Permanentemente reedificada sobre sí misma, la ciudad sería pues un agregado histórico demasiado rico, complejo y contradictorio como para poder atribuir su paternidad exclusiva a acto alguno, sea único o sucesivos, de planificación creadora. Muy al contrario, es una obra colectiva. Por ello excede con mucho no sólo el tiempo de mandato de cualquier gobierno, sino incluso la duración de nuestras propias vidas, que algunas trascendentales decisiones no debieran adoptarse sino a través de un proceso ampliamente participativo y tras obtener el más amplio consenso social.
Lo decíamos ya en estas mismas páginas a propósito de la aprobación inicial del PEPRI del Cabanyal-Canyamelar por el pleno del Ayuntamiento de Valencia (EL PAÍS, 11 de marzo de 1999). Aquellas decisiones que se caracterizan, como el caso de la proyectada prolongación de la avenida de Blasco Ibáñez, por su trascendencia urbanística, social y cultural y muy especialmente por cuanto comportan transformaciones y efectos irreversibles para la ciudad no pueden, en una verdadera democracia, ser adoptadas invocando por toda legitimidad una simple mayoría electoral.

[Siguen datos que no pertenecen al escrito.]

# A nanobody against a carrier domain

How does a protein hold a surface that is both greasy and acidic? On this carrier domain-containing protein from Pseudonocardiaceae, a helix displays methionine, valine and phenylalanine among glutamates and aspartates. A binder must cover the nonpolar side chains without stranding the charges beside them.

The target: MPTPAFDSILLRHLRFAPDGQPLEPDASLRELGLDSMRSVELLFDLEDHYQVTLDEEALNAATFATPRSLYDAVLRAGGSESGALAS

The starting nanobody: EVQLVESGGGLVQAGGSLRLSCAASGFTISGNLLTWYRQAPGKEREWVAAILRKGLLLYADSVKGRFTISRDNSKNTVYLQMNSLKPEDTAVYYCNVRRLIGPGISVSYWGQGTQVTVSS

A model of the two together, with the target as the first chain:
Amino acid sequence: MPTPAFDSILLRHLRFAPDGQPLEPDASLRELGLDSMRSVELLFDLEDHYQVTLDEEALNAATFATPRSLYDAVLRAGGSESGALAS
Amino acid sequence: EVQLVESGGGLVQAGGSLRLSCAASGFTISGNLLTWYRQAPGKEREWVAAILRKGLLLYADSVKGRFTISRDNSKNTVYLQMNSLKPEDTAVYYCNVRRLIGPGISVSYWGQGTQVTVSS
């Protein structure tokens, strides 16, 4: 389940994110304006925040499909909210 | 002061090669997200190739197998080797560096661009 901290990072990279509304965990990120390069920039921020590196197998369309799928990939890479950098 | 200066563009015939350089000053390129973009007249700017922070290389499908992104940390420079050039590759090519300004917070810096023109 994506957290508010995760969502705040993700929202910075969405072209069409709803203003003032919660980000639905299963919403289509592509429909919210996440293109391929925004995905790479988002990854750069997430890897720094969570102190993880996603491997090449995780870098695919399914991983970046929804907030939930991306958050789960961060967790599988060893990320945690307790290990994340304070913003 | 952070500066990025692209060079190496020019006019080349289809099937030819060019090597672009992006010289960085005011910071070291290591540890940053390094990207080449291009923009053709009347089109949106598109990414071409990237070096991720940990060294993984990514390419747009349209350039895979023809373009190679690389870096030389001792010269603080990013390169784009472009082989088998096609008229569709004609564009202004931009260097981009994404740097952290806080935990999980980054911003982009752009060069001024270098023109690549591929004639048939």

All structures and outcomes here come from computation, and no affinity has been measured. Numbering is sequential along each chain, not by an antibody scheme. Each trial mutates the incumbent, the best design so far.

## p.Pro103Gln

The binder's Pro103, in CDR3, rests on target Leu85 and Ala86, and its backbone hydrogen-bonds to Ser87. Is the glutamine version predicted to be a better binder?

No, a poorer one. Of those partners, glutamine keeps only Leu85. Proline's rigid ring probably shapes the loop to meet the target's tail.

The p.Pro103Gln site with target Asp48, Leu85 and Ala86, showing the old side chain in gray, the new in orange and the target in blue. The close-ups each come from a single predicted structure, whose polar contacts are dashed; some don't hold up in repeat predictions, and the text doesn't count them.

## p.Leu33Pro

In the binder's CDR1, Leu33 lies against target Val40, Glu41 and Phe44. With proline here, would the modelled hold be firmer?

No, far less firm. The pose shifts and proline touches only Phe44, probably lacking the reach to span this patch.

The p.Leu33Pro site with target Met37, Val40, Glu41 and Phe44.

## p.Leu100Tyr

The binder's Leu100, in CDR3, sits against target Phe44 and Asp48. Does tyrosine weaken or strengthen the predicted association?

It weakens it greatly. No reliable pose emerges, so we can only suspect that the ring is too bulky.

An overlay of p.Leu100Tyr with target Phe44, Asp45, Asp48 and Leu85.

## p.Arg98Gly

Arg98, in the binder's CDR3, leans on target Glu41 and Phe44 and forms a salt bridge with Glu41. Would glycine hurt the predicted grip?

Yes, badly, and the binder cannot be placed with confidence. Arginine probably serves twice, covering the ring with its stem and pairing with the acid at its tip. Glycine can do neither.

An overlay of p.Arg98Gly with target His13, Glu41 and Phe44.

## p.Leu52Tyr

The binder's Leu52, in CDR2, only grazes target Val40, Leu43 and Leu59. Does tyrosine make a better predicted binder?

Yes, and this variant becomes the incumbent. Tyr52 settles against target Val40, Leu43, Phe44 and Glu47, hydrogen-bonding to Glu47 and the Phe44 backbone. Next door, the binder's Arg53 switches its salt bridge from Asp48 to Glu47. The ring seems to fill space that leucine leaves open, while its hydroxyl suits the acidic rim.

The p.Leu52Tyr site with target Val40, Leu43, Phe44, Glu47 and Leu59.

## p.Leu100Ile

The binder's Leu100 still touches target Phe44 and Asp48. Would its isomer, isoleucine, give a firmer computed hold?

Por ello el actual gobierno municipal presidido por Rita Barberá se equivoca gravemente una vez más cuando en su recurso invoca el respaldo en las urnas obtenido en su día como si en lugar de simples votos disfrutase de un contrato unilateral de adhesión ciudadana a todos y cada uno de los contenidos de un, por definición, coyuntural programa electoral. Pero es más, nuestro sistema democrático-representativo prohíbe expresamente que los representantes populares puedan estar ligados por el denominado mandato imperativo lo que, de manera muy sintética, significaría la imposibilidad de exigir a aquéllos que actúen bajo directriz alguna procedente incluso de sus mismos electores, de tal suerte que ni tan siquiera el invocado programa tiene carácter obligatorio para los elegidos ¿Cómo podría pretenderse entonces que deba se obligatoriamente soportado por los ciudadanos?
Resulta cuanto menos propio del peor cinismo político el defender que los elegidos puedan estar exentos de compromiso alguno por sus promesas electorales y, por el contrario, los electores queden uncidos para cuatro años a todos y cada uno de los epígrafes de un programa en cuya redacción no han intervenido y que se han visto obligados a aceptar en su conjunto, tras el escaso debate de ideas que caracteriza en nuestras tierras a las campañas electorales.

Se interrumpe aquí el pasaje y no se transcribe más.